11. Il résulte de ce qui précède qu'en l'état de l'instruction, les moyens tirés de la méconnaissance des stipulations de l'article 3-1 de la convention internationale relative aux droits de l'enfant, de celles de l'article 8 de la convention de sauvegarde des droits de l'homme et des libertés fondamentales, et des dispositions de l'article L. 423-7 du code de l'entrée et du séjour des étrangers et du droit d'asile, ainsi que les moyens tirés de l'inexactitude matérielle des faits et de l'erreur manifeste d'appréciation, sont de nature à faire naître un doute sérieux sur la légalité des décisions contestées.
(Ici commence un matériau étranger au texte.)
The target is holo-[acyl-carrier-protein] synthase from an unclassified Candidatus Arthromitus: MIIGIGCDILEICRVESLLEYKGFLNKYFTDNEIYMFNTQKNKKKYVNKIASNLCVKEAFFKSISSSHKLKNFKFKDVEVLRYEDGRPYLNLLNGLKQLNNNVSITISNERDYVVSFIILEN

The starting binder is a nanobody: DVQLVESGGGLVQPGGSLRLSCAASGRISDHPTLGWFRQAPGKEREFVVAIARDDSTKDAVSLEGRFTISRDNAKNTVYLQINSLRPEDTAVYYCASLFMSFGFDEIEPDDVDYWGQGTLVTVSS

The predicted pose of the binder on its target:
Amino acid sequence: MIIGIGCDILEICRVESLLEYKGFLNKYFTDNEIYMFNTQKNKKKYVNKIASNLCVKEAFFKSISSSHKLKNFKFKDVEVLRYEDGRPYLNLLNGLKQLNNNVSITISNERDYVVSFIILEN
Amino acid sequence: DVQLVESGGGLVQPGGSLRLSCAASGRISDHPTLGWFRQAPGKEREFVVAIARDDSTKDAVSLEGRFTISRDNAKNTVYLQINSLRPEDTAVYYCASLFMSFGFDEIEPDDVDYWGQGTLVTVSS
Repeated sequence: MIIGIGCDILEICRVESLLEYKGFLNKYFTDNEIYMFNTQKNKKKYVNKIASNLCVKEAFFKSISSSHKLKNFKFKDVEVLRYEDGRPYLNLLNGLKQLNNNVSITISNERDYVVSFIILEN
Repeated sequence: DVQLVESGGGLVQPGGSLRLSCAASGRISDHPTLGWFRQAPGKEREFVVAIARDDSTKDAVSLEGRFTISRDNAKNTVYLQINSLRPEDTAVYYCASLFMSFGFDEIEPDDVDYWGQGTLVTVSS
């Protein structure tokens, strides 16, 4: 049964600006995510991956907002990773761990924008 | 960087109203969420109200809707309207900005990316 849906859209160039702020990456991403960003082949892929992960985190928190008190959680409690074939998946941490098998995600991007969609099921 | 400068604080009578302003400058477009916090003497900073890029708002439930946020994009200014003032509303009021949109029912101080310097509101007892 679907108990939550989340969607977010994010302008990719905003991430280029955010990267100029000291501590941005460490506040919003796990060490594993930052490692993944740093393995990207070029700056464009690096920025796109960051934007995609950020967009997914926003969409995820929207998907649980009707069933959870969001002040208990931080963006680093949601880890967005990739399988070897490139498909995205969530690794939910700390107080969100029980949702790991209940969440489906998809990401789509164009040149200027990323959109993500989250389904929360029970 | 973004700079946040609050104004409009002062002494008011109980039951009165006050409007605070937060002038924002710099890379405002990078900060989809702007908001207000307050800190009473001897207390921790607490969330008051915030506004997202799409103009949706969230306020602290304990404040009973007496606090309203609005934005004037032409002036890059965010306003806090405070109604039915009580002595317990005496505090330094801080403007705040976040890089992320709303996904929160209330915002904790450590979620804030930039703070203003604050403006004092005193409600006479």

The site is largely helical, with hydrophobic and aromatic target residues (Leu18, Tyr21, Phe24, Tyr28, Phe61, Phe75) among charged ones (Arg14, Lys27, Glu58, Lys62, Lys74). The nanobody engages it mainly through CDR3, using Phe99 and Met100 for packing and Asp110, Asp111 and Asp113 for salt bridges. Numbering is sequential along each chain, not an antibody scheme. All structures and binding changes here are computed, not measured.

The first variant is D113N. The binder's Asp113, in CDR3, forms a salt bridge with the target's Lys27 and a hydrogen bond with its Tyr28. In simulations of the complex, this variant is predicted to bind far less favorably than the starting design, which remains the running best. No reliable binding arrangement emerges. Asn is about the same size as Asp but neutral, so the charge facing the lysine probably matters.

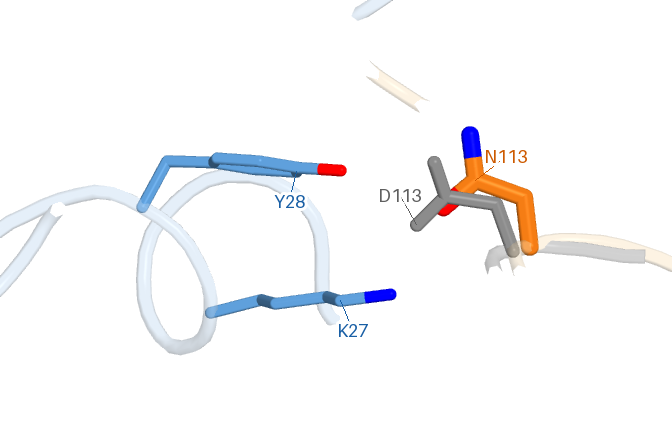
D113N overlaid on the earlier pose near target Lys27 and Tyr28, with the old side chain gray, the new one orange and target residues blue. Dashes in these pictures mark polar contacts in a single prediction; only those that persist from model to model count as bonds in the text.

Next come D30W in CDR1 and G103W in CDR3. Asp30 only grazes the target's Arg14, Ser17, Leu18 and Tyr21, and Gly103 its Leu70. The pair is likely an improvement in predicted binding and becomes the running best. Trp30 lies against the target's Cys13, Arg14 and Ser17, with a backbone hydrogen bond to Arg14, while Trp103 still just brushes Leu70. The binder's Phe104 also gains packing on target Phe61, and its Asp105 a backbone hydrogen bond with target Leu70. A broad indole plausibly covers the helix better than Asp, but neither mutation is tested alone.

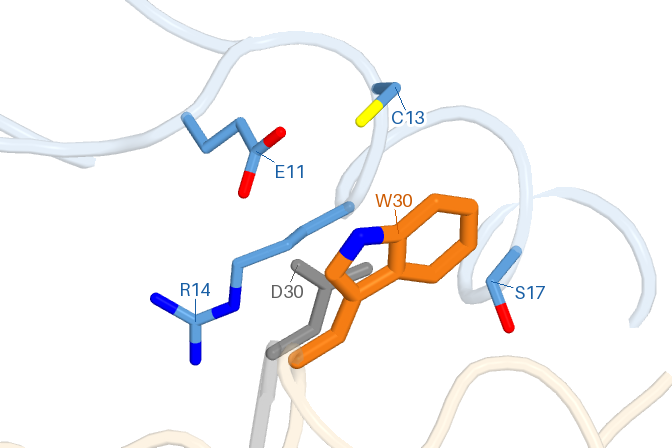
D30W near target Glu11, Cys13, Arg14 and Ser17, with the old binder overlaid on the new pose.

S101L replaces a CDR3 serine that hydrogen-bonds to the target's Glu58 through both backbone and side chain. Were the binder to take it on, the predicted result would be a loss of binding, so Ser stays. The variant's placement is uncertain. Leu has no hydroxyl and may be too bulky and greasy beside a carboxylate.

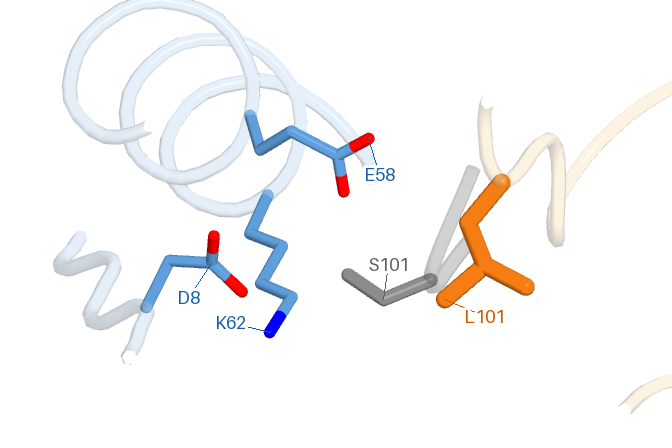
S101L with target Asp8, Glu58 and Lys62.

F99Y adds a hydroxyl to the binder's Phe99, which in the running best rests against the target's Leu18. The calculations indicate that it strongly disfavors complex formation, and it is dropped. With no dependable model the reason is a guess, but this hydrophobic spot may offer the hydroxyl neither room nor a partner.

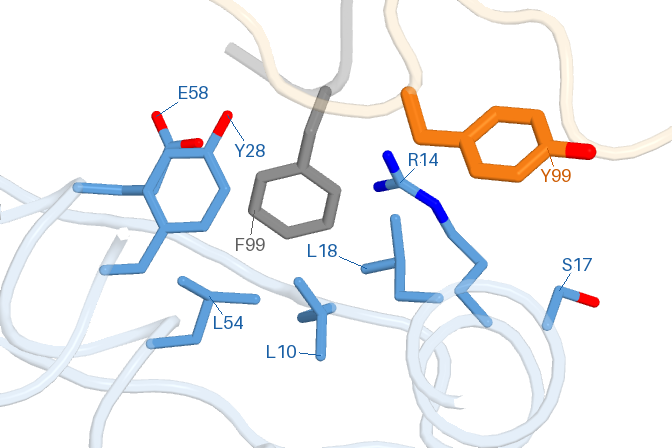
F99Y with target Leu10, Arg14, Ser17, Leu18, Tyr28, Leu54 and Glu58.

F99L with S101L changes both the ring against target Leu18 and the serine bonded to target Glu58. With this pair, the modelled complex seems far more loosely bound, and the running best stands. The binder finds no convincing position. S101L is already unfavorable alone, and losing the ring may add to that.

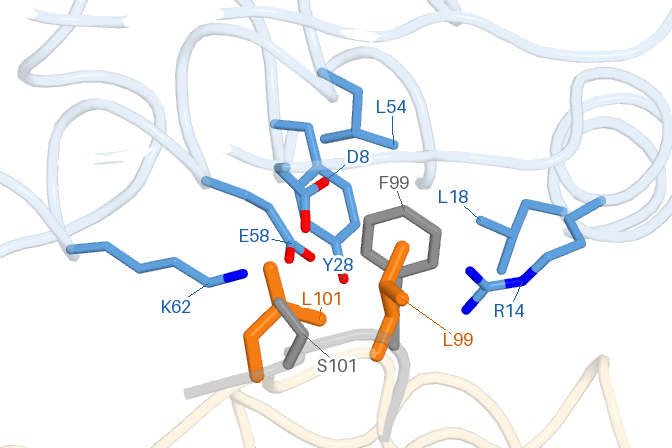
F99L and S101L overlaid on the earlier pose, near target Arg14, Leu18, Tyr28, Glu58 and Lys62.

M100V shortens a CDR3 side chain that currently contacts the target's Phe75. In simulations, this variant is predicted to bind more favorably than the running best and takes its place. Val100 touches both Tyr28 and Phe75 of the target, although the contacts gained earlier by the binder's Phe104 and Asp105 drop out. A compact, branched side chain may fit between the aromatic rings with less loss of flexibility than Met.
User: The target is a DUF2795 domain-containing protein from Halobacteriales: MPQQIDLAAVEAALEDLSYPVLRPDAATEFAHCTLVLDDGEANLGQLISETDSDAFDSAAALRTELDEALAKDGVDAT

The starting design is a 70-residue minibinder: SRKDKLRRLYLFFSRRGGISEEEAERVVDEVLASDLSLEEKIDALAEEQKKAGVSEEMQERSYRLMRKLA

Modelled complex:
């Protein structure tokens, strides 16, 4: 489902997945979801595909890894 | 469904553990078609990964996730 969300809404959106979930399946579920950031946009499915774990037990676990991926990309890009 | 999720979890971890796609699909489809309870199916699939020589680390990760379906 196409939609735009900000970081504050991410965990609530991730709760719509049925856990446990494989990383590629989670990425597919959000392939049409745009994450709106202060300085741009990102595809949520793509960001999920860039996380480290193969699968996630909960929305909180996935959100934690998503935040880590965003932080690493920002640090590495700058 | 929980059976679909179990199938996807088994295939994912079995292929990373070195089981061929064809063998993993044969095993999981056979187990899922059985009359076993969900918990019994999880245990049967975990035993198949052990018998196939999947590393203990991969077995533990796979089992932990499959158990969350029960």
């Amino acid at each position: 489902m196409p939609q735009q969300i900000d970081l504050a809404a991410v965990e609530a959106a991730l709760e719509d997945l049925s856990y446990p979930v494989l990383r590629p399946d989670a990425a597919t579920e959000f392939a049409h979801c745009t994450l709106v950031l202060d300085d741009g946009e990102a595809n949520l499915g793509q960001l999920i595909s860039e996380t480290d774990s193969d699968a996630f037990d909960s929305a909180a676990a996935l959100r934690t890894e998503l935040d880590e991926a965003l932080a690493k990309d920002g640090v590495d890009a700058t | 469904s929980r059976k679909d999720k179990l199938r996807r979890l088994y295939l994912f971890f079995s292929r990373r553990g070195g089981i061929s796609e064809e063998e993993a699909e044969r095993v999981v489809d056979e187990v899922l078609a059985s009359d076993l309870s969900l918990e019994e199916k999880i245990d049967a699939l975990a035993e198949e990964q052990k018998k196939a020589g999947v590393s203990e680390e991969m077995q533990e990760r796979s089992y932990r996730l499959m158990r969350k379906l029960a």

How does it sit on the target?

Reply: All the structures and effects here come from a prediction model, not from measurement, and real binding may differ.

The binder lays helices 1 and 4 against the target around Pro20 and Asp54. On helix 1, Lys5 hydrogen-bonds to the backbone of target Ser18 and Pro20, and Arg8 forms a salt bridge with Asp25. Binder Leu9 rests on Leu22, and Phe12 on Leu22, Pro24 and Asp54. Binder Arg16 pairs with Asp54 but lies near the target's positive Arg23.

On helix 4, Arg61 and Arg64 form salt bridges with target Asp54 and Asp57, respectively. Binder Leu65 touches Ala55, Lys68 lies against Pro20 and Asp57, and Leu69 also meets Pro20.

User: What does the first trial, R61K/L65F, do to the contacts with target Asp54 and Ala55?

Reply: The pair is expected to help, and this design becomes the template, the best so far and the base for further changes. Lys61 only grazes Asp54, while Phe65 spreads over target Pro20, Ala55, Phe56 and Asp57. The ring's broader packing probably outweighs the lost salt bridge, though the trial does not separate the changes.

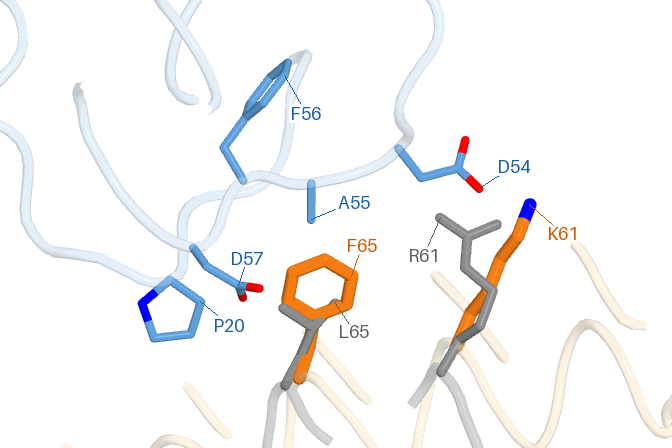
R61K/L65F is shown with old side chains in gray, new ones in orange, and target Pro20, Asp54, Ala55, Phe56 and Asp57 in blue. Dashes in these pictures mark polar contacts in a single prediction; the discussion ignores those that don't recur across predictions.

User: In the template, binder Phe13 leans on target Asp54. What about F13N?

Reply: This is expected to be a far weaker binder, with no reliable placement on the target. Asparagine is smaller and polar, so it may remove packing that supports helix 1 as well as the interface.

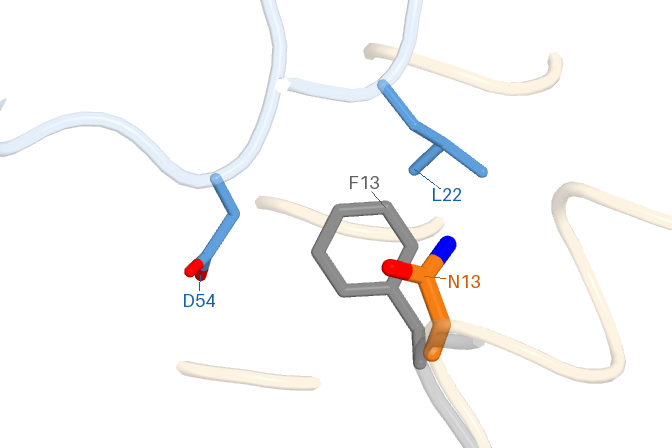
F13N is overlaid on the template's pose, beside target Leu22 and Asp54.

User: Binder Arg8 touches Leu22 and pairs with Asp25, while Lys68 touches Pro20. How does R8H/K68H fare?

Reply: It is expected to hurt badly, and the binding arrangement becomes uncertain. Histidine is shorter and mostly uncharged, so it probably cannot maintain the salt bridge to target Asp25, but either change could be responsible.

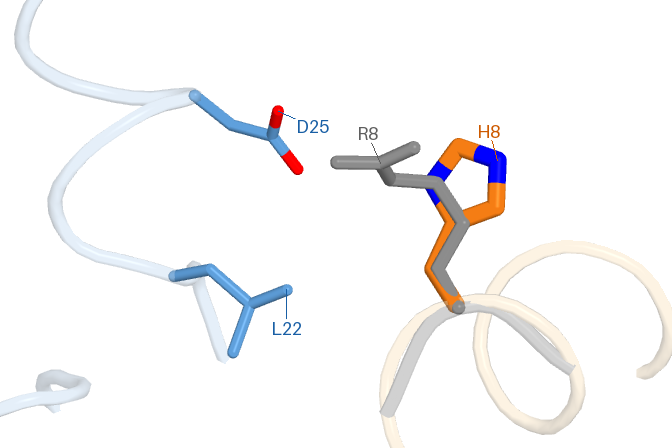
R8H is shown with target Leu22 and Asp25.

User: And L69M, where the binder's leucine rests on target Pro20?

12. Par suite, il y a lieu, dans les circonstances de l'espèce, de suspendre l'exécution de l'arrêté du 2 juin 2023 en tant que le préfet de Mayotte a refusé de renouveler le titre de séjour de F et l'a obligée à quitter le territoire français sans délai.

Sur les conclusions aux fins d'injonction :

13. La présente décision implique nécessairement, en application des dispositions de l'article L. 911-1 du code de justice administrative, que le préfet de Mayotte délivre à F une autorisation provisoire de séjour l'autorisant à travailler, valable jusqu'à ce qu'il soit statué au fond sur son recours enregistré au greffe du tribunal sous le n° 2303525, tendant à l'annulation de l'arrêté du 2 juin 2023 contesté. Il y a donc lieu d'enjoindre au préfet de procéder à cette mesure d'exécution dans un délai de quinze jours suivant la notification de la présente ordonnance.

Sur les frais liés au litige :

14. Il y a lieu, dans les circonstances de l'espèce, de faire application des dispositions de l'article L. 761-1 du code de justice administrative et de mettre à la charge de l'Etat une somme de 800 euros au titre des frais exposés par F et non compris dans les dépens.

ORDONNE :

Article 1er : L'exécution de l'arrêté du 2 juin 2023, en tant que le préfet de Mayotte a refusé de renouveler le titre de séjour de F et l'a obligée à quitter le territoire français sans délai, est suspendue.

Article 2 : Il est enjoint au préfet de Mayotte de délivrer à F une autorisation provisoire de séjour l'autorisant à travailler, dans un délai de quinze jours suivant la notification de la présente ordonnance.

Article 3 : L'Etat versera une somme de 800 euros à F, au titre de l'article L. 761-1 du code de justice administrative.

Article 4 : La présente décision sera notifiée à Mme B C et au préfet de Mayotte.

Copie en sera adressée au ministre de l'intérieur et des Outre-mer, en application de l'article R. 751-8 du code de justice administrative.

Fait à Mamoudzou, le 12 septembre 2023.

Le juge des référés,

V. RAMIN

La République mande et ordonne au préfet de Mayotte en ce qui le concerne ou à tous commissaires de justice à ce requis en ce qui concerne les voies de droit commun, contre les parties privées, de pourvoir à l'exécution de la présente décision.